High-Automation Packaging Lines
Highly automated lines require:
Longer setup and validation
Continuous runs for efficiency
Recommended MOQ Logic:
Higher MOQs are necessary to justify line utilization and reduce per-unit cost [10].
Measures
To evaluate whether an MOQ is reasonable, the following metrics are recommended [11,12]:
Unit cost vs order size curve
Yield loss percentage
Setup and changeover time per batch
Inventory turnover risk
Time-to-market impact
These measures align MOQ decisions with both financial and operational outcomes.
Results
Applying formulation- and packaging-specific ordering logic consistently results in:
Reduced overproduction and waste
Improved alignment between brand forecasts and manufacturing reality
More flexible entry points for new products
Clearer cost transparency across order tiers
Manufacturers adopting tiered MOQ models report higher customer satisfaction without compromising operational efficiency [13].
Discussion
MOQ should be treated as a negotiable, design-dependent parameter rather than a fixed rule. Early-stage brands benefit from lower entry MOQs paired with higher unit costs, while mature products justify higher MOQs to optimize efficiency. Transparent communication of the drivers behind MOQ fosters trust and long-term collaboration.

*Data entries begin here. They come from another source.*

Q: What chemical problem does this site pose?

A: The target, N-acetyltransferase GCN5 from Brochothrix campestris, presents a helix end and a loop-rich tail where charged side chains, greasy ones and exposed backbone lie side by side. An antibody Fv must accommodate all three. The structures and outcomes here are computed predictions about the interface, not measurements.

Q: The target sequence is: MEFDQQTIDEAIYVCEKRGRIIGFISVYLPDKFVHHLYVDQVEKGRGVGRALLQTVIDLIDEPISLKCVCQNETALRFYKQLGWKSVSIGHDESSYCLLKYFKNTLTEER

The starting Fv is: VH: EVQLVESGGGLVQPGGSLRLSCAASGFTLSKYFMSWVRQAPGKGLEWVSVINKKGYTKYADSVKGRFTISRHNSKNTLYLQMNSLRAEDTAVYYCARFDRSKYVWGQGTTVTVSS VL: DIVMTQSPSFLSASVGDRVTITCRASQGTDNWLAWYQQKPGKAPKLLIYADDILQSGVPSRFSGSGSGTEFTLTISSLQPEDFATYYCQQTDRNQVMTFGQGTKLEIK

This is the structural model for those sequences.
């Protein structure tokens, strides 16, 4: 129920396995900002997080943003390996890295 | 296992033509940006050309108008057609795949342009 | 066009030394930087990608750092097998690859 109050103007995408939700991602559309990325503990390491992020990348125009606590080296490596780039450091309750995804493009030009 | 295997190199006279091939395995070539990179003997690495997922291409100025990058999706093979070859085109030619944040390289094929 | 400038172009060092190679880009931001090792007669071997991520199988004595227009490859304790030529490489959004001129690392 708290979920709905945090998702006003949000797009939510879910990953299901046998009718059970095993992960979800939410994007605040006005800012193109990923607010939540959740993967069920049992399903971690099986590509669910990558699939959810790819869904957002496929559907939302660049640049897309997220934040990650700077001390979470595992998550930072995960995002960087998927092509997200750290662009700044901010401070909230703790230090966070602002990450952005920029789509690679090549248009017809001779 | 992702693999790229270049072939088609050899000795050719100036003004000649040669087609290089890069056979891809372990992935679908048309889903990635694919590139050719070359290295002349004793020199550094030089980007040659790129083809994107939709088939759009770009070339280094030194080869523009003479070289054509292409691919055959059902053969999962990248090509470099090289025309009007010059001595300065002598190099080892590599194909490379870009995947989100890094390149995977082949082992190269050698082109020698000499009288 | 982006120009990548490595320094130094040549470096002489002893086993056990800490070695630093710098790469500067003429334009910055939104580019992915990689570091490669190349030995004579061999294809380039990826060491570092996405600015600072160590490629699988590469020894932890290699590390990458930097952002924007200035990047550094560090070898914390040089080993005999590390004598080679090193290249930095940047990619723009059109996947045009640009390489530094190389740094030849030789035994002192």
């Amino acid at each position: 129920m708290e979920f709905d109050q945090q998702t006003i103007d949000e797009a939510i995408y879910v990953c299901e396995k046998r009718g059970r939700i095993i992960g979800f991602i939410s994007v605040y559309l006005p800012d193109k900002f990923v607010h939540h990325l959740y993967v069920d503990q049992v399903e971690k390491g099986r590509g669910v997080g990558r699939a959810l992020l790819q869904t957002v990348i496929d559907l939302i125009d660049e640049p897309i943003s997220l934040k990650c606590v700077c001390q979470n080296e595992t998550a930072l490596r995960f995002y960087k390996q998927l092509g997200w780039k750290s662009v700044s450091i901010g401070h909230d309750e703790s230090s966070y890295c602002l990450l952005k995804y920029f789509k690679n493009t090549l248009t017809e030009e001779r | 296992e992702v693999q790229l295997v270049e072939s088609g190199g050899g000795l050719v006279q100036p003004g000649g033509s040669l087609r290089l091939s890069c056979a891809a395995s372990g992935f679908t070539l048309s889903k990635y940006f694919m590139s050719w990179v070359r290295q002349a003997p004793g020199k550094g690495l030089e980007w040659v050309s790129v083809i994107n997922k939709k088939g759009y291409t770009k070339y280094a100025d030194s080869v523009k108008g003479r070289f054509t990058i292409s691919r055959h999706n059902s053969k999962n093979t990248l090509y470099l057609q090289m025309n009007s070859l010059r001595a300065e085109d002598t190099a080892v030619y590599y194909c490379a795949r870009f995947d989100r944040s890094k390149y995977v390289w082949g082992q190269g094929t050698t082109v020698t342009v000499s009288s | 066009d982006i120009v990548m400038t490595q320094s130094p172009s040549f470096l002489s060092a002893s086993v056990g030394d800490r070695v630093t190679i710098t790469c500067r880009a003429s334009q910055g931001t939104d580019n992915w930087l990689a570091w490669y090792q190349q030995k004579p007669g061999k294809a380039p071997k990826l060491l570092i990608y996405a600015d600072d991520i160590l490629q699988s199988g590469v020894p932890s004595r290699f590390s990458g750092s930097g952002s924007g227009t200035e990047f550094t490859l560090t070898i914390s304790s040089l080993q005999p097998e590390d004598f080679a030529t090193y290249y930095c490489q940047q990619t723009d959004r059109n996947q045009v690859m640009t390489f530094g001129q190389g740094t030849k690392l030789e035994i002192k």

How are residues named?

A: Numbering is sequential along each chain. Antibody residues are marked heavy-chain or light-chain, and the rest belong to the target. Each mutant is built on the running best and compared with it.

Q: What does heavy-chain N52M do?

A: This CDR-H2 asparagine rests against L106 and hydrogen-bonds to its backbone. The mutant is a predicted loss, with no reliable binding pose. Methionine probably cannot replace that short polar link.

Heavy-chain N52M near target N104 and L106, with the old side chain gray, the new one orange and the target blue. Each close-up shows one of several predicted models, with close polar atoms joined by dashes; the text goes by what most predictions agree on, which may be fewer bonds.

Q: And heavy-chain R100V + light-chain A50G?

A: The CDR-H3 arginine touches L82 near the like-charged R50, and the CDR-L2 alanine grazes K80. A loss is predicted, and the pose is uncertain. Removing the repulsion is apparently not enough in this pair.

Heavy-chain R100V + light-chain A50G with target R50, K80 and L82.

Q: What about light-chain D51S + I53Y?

For ODF and other advanced dosage forms, decoupling formulation MOQ from packaging MOQ is a particularly effective strategy to balance risk and scalability [14].
Conclusion
A reasonable MOQ emerges from manufacturing logic, not arbitrary thresholds. By aligning MOQ with formulation complexity and packaging constraints, both brands and manufacturers can reduce risk, control cost, and accelerate product launches. The framework presented here provides a practical basis for setting rational, flexible MOQs that support sustainable growth across diverse product portfolios.
References
Fu Y et al. Expert Opin Drug Deliv. 2004;1(4):673–690.
Preis M. J Pharm Pharmacol. 2013;65(2):157–170.
Dixit RP, Puthli SP. J Control Release. 2009;139(2):94–107.
Cilurzo F et al. Eur J Pharm Biopharm. 2008;70(3):895–900.
Bala R et al. Int J Pharm Investig. 2013;3(2):67–76.
Morales JO, McConville JT. Ther Deliv. 2011;2(5):637–646.
Hoffmann EM et al. Pharm Res. 2011;28(8):1914–1922.
Borges AF et al. Int J Pharm. 2015;494(1):332–339.
Arya A et al. Int J PharmTech Res. 2010;2(1):576–583.
Preis M et al. Drug Dev Ind Pharm. 2014;40(2):152–160.
USP <701> Disintegration Test.
USP <905> Uniformity of Dosage Units.
Keshari R, Keshari S. J Drug Deliv Ther. 2014;4(4):1–7.
Preis M. Drug Dev Ind Pharm. 2013;39(7):1049–1057.